## ASSIGNED TASK
Whenever the word "MNEKEKAKDSDKIFEELYKEFVERYGHVDEETKKFFRKLIKIAIDNGSSPEIVEYLLRFIFPR" turns up in a line below, that line should be copied.

## SUPPLIED RECORDS
○ ○ ○ ○ ○

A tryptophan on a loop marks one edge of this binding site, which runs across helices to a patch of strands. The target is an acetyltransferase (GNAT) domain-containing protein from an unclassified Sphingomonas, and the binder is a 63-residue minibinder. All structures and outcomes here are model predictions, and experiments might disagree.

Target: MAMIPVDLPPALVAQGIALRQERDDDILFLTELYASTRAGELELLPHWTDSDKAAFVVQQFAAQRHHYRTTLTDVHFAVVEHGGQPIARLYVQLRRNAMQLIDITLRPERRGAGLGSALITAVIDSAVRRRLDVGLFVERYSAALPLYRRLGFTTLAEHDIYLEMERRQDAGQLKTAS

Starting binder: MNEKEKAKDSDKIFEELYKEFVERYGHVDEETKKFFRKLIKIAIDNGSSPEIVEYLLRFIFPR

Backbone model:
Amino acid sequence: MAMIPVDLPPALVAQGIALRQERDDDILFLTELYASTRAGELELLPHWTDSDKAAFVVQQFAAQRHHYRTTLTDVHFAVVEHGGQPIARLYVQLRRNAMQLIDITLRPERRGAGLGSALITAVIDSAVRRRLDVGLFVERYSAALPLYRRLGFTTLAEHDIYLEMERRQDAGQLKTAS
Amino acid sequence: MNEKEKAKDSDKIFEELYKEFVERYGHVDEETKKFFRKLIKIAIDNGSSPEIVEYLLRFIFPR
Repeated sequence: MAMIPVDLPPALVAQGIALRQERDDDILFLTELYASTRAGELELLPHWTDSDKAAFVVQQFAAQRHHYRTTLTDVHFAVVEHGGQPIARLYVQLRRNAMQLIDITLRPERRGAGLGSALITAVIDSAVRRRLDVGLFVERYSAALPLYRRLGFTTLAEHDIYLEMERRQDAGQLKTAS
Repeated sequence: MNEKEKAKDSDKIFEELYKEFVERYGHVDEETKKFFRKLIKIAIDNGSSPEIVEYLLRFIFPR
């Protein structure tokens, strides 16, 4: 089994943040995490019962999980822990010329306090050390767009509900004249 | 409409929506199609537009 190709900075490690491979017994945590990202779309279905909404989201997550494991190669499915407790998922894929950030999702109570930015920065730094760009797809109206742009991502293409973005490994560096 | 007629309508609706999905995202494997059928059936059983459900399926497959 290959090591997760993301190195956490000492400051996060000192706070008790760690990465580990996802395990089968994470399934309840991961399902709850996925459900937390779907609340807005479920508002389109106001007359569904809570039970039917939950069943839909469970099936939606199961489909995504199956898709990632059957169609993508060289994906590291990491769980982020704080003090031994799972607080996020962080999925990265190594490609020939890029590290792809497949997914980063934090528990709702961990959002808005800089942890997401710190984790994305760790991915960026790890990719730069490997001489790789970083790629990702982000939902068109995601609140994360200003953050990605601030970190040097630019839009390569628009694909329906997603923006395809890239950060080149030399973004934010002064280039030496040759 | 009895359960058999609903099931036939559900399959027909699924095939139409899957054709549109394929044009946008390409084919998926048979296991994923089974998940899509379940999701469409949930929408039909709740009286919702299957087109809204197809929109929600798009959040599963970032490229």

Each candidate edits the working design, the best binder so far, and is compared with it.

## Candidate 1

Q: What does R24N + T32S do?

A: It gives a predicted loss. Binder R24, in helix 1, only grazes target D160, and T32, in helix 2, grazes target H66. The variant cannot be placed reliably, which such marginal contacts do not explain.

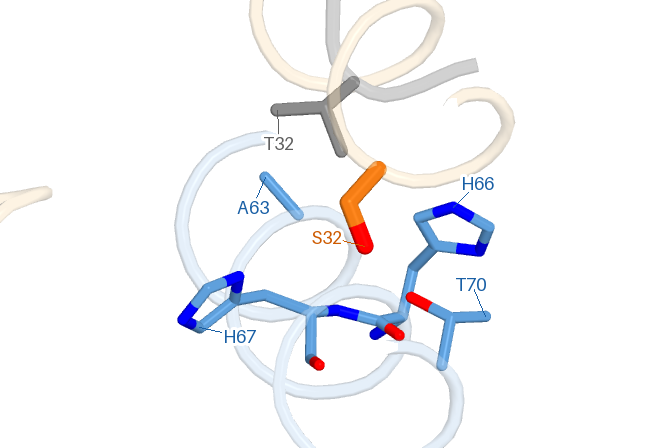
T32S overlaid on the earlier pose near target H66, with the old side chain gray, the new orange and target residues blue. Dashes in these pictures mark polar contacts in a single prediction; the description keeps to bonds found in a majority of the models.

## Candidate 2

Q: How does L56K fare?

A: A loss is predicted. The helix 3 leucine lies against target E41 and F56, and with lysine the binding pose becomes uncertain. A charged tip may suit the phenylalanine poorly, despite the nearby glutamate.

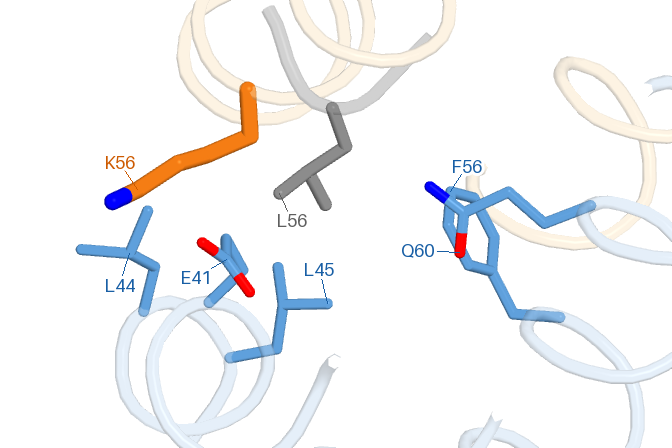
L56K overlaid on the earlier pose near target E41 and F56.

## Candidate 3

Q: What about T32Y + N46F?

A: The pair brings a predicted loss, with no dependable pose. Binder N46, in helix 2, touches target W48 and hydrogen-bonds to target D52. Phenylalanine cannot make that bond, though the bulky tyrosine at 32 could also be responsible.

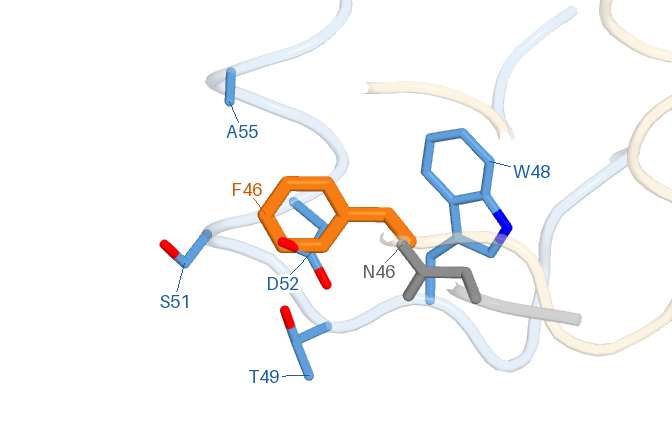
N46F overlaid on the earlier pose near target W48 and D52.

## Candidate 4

○ ○ ○ ○ ○

## ANSWER TO THIS TASK
Starting binder: MNEKEKAKDSDKIFEELYKEFVERYGHVDEETKKFFRKLIKIAIDNGSSPEIVEYLLRFIFPR
Amino acid sequence: MNEKEKAKDSDKIFEELYKEFVERYGHVDEETKKFFRKLIKIAIDNGSSPEIVEYLLRFIFPR
Repeated sequence: MNEKEKAKDSDKIFEELYKEFVERYGHVDEETKKFFRKLIKIAIDNGSSPEIVEYLLRFIFPR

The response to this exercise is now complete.